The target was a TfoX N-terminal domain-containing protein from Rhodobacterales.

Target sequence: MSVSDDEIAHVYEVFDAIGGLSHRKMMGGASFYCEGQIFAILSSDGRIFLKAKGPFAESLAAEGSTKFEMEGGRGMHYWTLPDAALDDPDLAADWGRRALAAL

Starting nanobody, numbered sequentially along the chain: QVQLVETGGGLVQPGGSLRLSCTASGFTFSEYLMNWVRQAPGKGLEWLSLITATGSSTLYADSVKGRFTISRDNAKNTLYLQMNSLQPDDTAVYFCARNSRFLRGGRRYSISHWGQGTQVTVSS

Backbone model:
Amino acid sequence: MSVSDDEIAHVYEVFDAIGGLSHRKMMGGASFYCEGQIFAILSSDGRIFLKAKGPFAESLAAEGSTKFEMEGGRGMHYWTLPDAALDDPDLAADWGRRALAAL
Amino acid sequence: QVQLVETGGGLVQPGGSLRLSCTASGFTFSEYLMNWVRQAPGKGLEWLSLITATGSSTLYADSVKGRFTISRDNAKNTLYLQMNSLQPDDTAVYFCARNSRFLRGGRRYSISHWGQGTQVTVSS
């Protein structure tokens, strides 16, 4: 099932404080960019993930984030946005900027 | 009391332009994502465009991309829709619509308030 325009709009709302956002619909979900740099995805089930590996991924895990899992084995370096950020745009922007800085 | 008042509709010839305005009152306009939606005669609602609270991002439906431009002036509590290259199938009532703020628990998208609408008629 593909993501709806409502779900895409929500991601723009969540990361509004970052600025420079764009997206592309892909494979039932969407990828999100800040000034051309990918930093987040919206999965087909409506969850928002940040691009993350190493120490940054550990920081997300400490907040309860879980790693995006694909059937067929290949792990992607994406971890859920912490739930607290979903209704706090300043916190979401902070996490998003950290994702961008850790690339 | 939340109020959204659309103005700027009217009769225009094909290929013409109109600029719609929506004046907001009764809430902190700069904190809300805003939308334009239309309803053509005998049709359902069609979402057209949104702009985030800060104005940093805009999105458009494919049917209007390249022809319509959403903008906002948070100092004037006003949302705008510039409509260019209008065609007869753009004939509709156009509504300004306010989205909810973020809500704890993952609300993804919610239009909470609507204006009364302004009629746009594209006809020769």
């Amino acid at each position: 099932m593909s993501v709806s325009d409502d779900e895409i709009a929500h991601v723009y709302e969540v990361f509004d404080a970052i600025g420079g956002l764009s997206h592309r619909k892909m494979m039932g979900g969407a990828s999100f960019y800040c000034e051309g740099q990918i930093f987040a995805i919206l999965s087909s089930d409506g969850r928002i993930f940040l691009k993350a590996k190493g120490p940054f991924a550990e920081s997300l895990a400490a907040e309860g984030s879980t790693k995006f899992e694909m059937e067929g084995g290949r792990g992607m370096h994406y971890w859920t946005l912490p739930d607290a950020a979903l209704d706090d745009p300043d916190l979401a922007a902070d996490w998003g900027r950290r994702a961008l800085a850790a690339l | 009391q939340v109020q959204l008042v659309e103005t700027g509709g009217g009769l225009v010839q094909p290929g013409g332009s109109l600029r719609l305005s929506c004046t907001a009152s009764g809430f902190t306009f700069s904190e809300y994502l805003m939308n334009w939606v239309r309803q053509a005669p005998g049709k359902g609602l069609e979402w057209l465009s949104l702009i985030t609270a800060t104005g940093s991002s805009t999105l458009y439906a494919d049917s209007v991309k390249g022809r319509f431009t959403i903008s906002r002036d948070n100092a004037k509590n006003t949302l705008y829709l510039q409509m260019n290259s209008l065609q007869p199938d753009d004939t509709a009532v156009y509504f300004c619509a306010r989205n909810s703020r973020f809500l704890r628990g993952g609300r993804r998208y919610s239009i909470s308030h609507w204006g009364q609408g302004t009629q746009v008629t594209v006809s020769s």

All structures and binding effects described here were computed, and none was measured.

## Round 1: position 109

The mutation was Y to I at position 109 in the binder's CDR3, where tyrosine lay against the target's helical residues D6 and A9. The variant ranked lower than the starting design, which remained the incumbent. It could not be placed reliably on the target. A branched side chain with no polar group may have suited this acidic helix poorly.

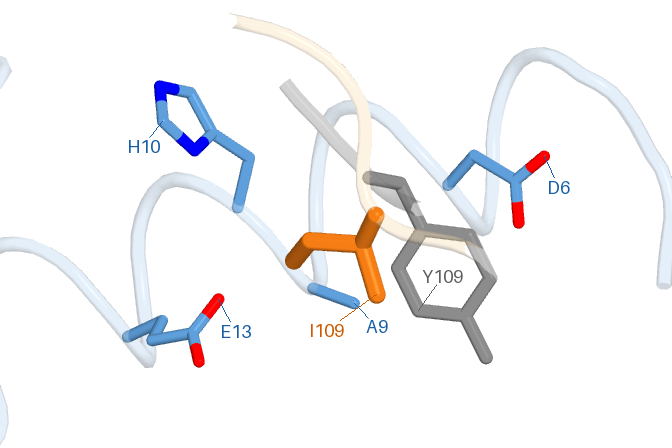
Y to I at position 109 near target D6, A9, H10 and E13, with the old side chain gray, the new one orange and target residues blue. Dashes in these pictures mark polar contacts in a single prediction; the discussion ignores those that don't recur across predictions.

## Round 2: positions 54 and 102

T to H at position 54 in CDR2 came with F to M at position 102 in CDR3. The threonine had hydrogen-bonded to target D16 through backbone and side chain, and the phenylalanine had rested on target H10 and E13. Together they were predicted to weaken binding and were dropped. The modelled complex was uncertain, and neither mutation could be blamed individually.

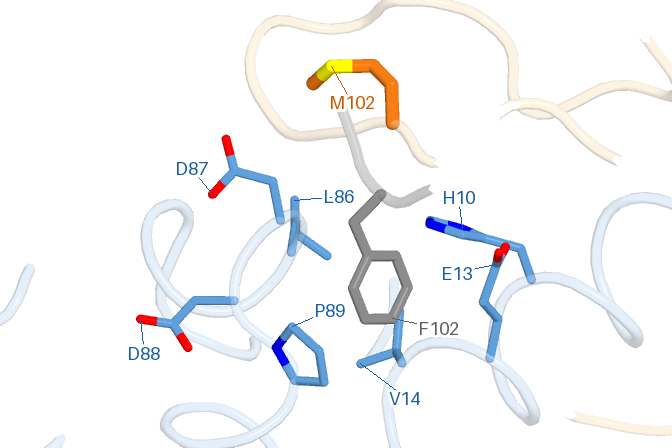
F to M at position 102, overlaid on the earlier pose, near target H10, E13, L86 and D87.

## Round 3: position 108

────────────────

WORK TO BE COMPLETED:
Print the records above word for word, omitting any picture they contain.

REPLY:
The target was a TfoX N-terminal domain-containing protein from Rhodobacterales.

Target sequence: MSVSDDEIAHVYEVFDAIGGLSHRKMMGGASFYCEGQIFAILSSDGRIFLKAKGPFAESLAAEGSTKFEMEGGRGMHYWTLPDAALDDPDLAADWGRRALAAL

Starting nanobody, numbered sequentially along the chain: QVQLVETGGGLVQPGGSLRLSCTASGFTFSEYLMNWVRQAPGKGLEWLSLITATGSSTLYADSVKGRFTISRDNAKNTLYLQMNSLQPDDTAVYFCARNSRFLRGGRRYSISHWGQGTQVTVSS

Backbone model:
Amino acid sequence: MSVSDDEIAHVYEVFDAIGGLSHRKMMGGASFYCEGQIFAILSSDGRIFLKAKGPFAESLAAEGSTKFEMEGGRGMHYWTLPDAALDDPDLAADWGRRALAAL
Amino acid sequence: QVQLVETGGGLVQPGGSLRLSCTASGFTFSEYLMNWVRQAPGKGLEWLSLITATGSSTLYADSVKGRFTISRDNAKNTLYLQMNSLQPDDTAVYFCARNSRFLRGGRRYSISHWGQGTQVTVSS
């Protein structure tokens, strides 16, 4: 099932404080960019993930984030946005900027 | 009391332009994502465009991309829709619509308030 325009709009709302956002619909979900740099995805089930590996991924895990899992084995370096950020745009922007800085 | 008042509709010839305005009152306009939606005669609602609270991002439906431009002036509590290259199938009532703020628990998208609408008629 593909993501709806409502779900895409929500991601723009969540990361509004970052600025420079764009997206592309892909494979039932969407990828999100800040000034051309990918930093987040919206999965087909409506969850928002940040691009993350190493120490940054550990920081997300400490907040309860879980790693995006694909059937067929290949792990992607994406971890859920912490739930607290979903209704706090300043916190979401902070996490998003950290994702961008850790690339 | 939340109020959204659309103005700027009217009769225009094909290929013409109109600029719609929506004046907001009764809430902190700069904190809300805003939308334009239309309803053509005998049709359902069609979402057209949104702009985030800060104005940093805009999105458009494919049917209007390249022809319509959403903008906002948070100092004037006003949302705008510039409509260019209008065609007869753009004939509709156009509504300004306010989205909810973020809500704890993952609300993804919610239009909470609507204006009364302004009629746009594209006809020769």
């Amino acid at each position: 099932m593909s993501v709806s325009d409502d779900e895409i709009a929500h991601v723009y709302e969540v990361f509004d404080a970052i600025g420079g956002l764009s997206h592309r619909k892909m494979m039932g979900g969407a990828s999100f960019y800040c000034e051309g740099q990918i930093f987040a995805i919206l999965s087909s089930d409506g969850r928002i993930f940040l691009k993350a590996k190493g120490p940054f991924a550990e920081s997300l895990a400490a907040e309860g984030s879980t790693k995006f899992e694909m059937e067929g084995g290949r792990g992607m370096h994406y971890w859920t946005l912490p739930d607290a950020a979903l209704d706090d745009p300043d916190l979401a922007a902070d996490w998003g900027r950290r994702a961008l800085a850790a690339l | 009391q939340v109020q959204l008042v659309e103005t700027g509709g009217g009769l225009v010839q094909p290929g013409g332009s109109l600029r719609l305005s929506c004046t907001a009152s009764g809430f902190t306009f700069s904190e809300y994502l805003m939308n334009w939606v239309r309803q053509a005669p005998g049709k359902g609602l069609e979402w057209l465009s949104l702009i985030t609270a800060t104005g940093s991002s805009t999105l458009y439906a494919d049917s209007v991309k390249g022809r319509f431009t959403i903008s906002r002036d948070n100092a004037k509590n006003t949302l705008y829709l510039q409509m260019n290259s209008l065609q007869p199938d753009d004939t509709a009532v156009y509504f300004c619509a306010r989205n909810s703020r973020f809500l704890r628990g993952g609300r993804r998208y919610s239009i909470s308030h609507w204006g009364q609408g302004t009629q746009v008629t594209v006809s020769s």

All structures and binding effects described here were computed, and none was measured.

## Round 1: position 109

The mutation was Y to I at position 109 in the binder's CDR3, where tyrosine lay against the target's helical residues D6 and A9. The variant ranked lower than the starting design, which remained the incumbent. It could not be placed reliably on the target. A branched side chain with no polar group may have suited this acidic helix poorly.

Y to I at position 109 near target D6, A9, H10 and E13, with the old side chain gray, the new one orange and target residues blue. Dashes in these pictures mark polar contacts in a single prediction; the discussion ignores those that don't recur across predictions.

## Round 2: positions 54 and 102

T to H at position 54 in CDR2 came with F to M at position 102 in CDR3. The threonine had hydrogen-bonded to target D16 through backbone and side chain, and the phenylalanine had rested on target H10 and E13. Together they were predicted to weaken binding and were dropped. The modelled complex was uncertain, and neither mutation could be blamed individually.

F to M at position 102, overlaid on the earlier pose, near target H10, E13, L86 and D87.

## Round 3: position 108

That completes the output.